Book Review: From the Wreck by Jane Rawson

Published : June 09, 2017

Historical fiction with sci-fi elements provide a unique insight into human and alien conflict.


Words: Juanita Pirozzi

From the Wreck begins in 1859 when 24-year-old George Hills is working as a steward on the steamship, Admella. As he goes about his duties, George is captivated by the presence of a woman on board known as Bridget Ledwith. Unfortunately, the Admella sails into a rough swell and sinks into South Australian waters. With the number of survivors decreasing, George and Bridget float in the freezing ocean for eight days, clinging onto what is left of the Admella until they are finally rescued. Years later George is still dealing with the psychological effects of the Admella shipwreck; along with his curiosity about the mysterious Bridget Ledwith who he hasn’t seen since. The book also tells the story of an alien life form who is now living on Earth and desperately looking for a way to belong in the human world.
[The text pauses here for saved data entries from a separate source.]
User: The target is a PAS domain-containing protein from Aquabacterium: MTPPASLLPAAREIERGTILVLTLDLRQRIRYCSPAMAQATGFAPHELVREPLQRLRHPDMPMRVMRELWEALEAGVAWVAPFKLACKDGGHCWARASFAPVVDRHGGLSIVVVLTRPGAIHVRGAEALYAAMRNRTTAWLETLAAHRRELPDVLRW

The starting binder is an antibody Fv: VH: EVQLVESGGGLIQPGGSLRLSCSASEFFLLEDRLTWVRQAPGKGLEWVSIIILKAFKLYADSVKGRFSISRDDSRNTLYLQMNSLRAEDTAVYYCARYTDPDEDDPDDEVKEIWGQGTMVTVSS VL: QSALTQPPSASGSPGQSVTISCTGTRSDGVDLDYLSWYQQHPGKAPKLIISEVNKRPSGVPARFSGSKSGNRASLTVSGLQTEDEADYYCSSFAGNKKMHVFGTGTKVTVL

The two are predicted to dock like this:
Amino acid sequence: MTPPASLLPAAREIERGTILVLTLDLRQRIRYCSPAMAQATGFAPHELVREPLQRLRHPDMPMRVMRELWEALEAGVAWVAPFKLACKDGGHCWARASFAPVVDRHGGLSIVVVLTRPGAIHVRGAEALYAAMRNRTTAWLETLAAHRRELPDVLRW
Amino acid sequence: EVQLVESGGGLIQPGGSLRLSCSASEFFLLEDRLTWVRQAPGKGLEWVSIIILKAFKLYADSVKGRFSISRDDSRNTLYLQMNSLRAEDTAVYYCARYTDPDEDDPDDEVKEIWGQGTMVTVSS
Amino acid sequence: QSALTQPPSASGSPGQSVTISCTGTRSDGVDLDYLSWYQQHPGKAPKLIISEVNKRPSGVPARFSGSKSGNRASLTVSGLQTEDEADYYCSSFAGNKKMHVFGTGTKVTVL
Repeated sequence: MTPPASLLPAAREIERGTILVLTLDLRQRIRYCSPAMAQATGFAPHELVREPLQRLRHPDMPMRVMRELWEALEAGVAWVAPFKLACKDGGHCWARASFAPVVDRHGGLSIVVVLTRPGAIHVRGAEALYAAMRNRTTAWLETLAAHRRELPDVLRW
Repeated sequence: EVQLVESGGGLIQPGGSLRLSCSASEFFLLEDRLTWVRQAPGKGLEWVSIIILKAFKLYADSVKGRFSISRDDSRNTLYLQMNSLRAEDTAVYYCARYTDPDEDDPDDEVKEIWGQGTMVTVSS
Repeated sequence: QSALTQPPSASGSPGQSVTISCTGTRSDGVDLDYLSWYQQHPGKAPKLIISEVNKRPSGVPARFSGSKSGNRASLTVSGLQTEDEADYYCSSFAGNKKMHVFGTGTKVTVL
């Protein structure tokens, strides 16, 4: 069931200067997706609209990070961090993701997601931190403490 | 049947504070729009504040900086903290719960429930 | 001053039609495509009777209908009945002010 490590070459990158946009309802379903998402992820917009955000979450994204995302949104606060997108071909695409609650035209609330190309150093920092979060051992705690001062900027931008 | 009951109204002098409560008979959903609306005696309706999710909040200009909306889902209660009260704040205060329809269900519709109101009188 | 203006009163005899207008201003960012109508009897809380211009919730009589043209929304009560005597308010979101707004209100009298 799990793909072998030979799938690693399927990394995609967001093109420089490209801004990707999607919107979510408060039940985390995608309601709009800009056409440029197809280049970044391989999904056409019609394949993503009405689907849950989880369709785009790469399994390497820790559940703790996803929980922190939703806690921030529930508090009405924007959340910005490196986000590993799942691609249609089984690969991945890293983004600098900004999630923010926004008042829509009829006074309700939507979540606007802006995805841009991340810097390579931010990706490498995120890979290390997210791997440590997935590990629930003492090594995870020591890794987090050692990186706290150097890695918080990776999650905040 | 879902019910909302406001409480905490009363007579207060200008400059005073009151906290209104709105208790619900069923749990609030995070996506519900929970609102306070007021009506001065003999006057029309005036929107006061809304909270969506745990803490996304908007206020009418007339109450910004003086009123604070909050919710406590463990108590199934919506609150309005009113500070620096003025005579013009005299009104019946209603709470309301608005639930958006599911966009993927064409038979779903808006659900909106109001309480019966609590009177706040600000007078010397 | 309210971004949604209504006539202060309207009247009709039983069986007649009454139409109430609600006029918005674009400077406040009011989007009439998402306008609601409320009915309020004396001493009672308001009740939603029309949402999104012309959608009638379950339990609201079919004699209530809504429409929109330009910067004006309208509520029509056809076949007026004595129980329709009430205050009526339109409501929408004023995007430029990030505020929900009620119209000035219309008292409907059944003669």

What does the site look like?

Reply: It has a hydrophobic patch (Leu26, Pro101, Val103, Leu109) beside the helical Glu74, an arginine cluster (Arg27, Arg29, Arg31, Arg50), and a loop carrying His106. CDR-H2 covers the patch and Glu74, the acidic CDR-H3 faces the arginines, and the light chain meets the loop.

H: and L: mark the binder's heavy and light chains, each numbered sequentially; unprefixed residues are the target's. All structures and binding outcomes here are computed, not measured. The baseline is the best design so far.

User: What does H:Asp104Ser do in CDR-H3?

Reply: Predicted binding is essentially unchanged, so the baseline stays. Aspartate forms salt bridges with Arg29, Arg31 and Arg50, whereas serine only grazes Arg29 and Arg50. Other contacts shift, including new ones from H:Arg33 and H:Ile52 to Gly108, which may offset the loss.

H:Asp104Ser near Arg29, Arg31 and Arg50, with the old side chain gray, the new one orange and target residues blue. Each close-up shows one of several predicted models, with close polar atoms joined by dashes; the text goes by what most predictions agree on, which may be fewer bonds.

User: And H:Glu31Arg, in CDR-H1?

Personally, I found From the Wreck to be an interesting read, particularly the narrative from the alien’s point of view. Rawson injects an element of suspense about this character in that she gives very little detail as to its physical appearance. Asking myself ‘What is this creature supposed to be? And how does it relate to George?’ is what kept me turning the pages as I progressed in my reading of this book. I liked how Rawson used the alien sub-plot and the character development of Henry, George’s oldest son, mid-way through the story as diversions from the main plot. Whether Rawson meant to or not, I found this tactic both fascinating and frustrating because I was keen to find out when or if there would be a resolution to George’s inner conflict. 
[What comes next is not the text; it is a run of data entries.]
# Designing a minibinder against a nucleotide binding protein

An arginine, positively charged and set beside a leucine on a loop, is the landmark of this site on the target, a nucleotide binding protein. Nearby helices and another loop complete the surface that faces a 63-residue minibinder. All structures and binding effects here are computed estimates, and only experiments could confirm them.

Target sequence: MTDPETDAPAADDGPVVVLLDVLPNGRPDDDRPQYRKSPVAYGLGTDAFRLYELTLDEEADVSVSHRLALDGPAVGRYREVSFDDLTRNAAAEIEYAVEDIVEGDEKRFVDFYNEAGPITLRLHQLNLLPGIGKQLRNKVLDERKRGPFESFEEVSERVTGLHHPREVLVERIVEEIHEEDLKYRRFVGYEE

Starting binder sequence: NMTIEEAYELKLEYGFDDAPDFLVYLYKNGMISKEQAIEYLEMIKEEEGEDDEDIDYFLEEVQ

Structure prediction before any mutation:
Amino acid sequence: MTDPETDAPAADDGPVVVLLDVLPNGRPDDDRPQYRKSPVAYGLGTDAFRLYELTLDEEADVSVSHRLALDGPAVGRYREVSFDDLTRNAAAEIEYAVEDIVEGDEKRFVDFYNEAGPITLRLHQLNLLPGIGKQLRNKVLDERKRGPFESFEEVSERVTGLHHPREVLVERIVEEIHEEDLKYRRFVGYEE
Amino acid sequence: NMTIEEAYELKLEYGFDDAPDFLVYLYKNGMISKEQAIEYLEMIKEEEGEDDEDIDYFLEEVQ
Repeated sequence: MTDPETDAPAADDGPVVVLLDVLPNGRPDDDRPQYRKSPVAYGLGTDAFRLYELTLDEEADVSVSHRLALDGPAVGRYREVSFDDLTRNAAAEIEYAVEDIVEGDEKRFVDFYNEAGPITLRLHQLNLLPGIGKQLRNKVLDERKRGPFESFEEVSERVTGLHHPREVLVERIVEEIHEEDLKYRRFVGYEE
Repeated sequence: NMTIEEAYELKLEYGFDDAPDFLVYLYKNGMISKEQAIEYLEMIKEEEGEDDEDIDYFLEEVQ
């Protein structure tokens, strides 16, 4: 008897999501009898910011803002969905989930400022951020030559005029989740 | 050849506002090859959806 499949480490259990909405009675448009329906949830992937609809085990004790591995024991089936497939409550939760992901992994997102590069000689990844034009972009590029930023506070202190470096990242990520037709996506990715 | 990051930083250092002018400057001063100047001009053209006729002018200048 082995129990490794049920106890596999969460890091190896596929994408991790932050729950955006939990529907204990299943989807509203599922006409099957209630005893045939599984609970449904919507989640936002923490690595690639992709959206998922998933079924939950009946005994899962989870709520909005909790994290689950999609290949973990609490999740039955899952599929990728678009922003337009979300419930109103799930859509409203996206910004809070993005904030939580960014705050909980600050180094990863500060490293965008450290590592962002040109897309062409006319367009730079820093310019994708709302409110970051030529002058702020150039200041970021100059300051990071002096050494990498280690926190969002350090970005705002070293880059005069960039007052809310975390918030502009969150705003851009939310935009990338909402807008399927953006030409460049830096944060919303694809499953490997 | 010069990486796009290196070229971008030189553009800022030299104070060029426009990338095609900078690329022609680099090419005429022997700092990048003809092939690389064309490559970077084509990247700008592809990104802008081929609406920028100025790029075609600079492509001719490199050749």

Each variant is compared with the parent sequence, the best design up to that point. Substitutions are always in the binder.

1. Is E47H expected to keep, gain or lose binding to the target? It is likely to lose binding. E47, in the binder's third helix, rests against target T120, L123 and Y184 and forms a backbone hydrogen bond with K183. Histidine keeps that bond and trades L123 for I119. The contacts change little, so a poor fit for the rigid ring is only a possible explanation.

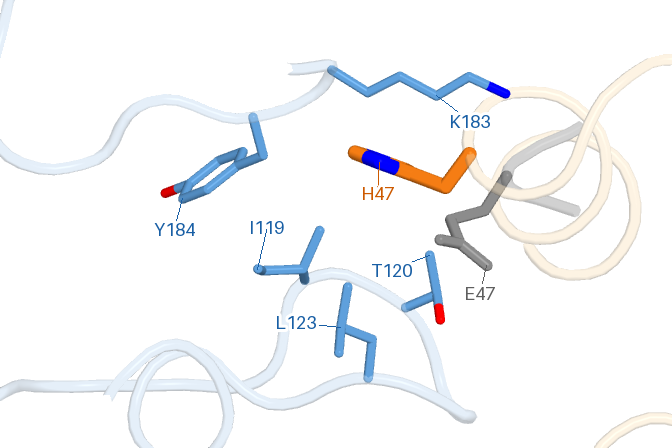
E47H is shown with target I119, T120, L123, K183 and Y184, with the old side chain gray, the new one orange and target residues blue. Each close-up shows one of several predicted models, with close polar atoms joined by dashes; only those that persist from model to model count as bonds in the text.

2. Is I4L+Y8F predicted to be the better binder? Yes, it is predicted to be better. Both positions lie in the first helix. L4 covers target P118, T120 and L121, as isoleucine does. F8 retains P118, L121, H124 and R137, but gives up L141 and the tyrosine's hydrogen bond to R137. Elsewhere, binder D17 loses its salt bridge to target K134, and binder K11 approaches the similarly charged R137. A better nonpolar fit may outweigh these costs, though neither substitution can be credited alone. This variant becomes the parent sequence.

That being said, a large portion of the book focused on Henry’s point of view. I was put off by this at first because I found Henry’s conversations with his Uncle William longwinded; and Henry's makeshift science experiments involving the corpses of vermin was slightly unsettling. I also didn’t care for Beatrice Gallwey, a middle aged woman who reluctantly looks after her abandoned grandson. Eventually I understood what Beatrice’s purpose was as a character however minimal.

Rawson used simple language with a polite, semi-formal tone which was consistent for the majority of the book. This made it easy for me as a reader to capture the use of imagery, particularly in the historical fiction context. I liked how the narrative implies certain character actions and how suggestive the dialogue was in certain scenes. However I found Rawson's use of repetition throughout the text became tedious at times; her point was clear enough without repeating words such as: “on and on and on and on,” “hour after hour after hour,” and let’s not forget “over and over and over.”

Overall I thought Rawson succeeded in taking a piece of South Australian maritime history and turning it into a work of fiction. Most readers may be unaware that George Hills is Rawson’s great-great-grandfather who survived the actual Admella shipwreck in 1859. Bridget Ledwith was also one of the survivors.

From the Wreck is published by Transit Lounge and is available for purchase on their website.